Work request: Locate the line bearing "When A26->K is" in the material below, then reproduce it and each following line up to and including the line bearing "A26->K beside target A20 and H21.".

Dataset records:
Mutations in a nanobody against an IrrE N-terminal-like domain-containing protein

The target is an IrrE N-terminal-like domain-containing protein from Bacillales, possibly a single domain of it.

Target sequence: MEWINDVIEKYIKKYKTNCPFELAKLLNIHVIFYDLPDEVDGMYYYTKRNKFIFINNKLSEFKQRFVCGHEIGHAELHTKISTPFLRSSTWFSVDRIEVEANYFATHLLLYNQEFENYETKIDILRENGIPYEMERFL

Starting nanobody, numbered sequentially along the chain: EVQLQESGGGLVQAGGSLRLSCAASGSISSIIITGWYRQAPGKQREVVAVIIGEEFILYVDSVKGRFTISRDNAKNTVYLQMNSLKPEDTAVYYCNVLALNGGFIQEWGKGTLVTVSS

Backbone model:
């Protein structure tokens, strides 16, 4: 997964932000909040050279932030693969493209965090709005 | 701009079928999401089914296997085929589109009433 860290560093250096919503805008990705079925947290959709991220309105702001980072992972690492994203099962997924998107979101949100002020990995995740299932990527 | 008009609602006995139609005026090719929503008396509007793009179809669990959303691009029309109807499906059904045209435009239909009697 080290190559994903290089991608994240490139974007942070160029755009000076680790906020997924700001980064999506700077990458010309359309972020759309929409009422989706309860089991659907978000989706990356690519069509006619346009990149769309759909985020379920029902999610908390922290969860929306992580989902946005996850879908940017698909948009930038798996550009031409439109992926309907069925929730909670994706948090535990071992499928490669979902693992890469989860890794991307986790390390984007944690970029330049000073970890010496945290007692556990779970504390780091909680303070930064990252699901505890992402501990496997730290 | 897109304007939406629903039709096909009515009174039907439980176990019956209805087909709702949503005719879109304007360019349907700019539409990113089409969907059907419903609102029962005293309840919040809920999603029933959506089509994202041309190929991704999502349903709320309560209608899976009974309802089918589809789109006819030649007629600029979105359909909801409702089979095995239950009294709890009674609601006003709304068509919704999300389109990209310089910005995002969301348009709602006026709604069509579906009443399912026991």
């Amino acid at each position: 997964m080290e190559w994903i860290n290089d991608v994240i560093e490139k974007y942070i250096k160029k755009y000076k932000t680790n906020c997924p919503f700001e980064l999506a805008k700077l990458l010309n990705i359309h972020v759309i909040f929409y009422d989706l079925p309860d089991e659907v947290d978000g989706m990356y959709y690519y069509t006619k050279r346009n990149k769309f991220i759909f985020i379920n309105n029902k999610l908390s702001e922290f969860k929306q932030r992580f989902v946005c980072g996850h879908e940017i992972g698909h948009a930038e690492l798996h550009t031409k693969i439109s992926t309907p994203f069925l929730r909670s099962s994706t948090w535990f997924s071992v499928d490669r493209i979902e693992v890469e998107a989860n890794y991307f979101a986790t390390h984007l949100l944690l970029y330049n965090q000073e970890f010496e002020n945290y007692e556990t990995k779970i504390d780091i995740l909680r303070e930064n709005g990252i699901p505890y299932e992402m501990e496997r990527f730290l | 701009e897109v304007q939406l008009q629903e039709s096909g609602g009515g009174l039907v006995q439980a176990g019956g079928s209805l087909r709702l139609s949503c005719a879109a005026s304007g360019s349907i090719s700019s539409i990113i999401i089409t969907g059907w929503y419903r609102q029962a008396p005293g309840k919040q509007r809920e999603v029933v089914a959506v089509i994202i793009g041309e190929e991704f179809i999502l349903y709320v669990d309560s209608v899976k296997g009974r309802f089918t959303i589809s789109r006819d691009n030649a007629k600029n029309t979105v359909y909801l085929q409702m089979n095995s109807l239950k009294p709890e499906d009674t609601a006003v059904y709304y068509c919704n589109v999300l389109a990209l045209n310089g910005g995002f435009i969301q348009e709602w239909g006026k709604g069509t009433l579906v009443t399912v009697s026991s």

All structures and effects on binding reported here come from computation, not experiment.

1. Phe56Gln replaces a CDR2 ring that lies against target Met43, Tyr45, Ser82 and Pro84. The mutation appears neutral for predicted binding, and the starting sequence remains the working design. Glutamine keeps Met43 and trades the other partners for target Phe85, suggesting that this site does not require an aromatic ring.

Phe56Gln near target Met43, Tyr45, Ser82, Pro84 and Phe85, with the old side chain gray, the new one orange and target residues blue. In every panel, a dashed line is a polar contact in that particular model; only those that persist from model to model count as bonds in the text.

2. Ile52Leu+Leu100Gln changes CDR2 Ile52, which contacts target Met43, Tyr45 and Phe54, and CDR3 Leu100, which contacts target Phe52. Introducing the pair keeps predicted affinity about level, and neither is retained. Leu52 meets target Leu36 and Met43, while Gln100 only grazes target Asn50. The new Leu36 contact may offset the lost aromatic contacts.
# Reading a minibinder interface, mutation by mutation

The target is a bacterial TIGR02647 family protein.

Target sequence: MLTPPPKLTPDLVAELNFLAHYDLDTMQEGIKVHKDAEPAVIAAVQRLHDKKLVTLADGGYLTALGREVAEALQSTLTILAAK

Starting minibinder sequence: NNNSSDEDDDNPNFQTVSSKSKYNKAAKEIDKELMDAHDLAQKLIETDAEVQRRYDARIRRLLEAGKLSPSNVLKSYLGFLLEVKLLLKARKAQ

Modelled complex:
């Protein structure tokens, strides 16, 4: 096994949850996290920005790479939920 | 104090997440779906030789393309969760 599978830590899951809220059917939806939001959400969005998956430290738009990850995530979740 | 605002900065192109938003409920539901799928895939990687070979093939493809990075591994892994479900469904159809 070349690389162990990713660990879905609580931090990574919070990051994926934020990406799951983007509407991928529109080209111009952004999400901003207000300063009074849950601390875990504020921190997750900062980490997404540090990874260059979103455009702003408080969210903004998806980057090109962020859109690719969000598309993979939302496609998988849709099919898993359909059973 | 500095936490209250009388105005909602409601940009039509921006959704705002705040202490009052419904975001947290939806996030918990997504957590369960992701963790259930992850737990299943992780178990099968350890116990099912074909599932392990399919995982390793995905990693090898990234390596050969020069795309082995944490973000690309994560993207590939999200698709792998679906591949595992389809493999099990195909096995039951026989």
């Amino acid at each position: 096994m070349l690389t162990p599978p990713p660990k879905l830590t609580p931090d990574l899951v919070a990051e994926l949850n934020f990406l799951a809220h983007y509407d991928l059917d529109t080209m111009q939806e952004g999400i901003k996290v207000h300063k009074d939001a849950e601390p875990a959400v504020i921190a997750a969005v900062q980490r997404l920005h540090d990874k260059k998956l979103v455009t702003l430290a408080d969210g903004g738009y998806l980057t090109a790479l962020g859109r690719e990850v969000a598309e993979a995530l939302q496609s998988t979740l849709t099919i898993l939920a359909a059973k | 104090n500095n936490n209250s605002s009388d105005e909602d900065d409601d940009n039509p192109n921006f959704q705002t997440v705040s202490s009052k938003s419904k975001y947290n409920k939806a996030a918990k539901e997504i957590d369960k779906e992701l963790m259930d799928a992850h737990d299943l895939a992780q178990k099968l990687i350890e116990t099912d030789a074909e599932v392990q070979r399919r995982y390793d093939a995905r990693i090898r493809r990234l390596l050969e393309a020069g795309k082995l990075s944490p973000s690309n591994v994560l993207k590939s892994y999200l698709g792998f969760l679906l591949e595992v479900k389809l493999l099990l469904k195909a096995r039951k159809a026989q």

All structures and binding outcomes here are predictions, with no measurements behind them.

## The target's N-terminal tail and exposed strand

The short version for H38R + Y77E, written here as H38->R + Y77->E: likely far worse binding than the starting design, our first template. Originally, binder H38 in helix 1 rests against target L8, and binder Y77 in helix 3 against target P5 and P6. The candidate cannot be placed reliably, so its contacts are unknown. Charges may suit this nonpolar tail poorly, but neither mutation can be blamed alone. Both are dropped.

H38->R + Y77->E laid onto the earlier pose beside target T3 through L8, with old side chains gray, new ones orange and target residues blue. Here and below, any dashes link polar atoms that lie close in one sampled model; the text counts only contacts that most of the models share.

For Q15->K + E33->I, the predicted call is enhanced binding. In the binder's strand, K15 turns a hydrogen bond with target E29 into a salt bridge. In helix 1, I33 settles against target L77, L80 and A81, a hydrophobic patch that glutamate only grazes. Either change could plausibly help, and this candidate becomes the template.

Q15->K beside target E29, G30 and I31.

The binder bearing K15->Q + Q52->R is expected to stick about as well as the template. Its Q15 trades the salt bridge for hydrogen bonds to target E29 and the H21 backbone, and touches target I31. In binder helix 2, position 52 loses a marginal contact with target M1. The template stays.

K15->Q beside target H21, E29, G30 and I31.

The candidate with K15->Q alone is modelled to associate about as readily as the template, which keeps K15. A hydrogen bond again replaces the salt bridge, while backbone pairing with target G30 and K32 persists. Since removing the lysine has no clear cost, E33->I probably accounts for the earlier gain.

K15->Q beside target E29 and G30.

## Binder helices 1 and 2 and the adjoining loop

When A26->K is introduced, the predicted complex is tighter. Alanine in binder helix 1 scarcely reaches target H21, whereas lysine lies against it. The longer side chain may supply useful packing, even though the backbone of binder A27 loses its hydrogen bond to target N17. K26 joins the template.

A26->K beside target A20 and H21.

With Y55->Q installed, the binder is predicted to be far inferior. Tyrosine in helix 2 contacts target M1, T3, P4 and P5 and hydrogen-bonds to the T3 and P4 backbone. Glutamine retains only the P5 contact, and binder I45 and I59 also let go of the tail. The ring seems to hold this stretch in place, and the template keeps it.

Solution to this exercise:
When A26->K is introduced, the predicted complex is tighter. Alanine in binder helix 1 scarcely reaches target H21, whereas lysine lies against it. The longer side chain may supply useful packing, even though the backbone of binder A27 loses its hydrogen bond to target N17. K26 joins the template.

A26->K beside target A20 and H21.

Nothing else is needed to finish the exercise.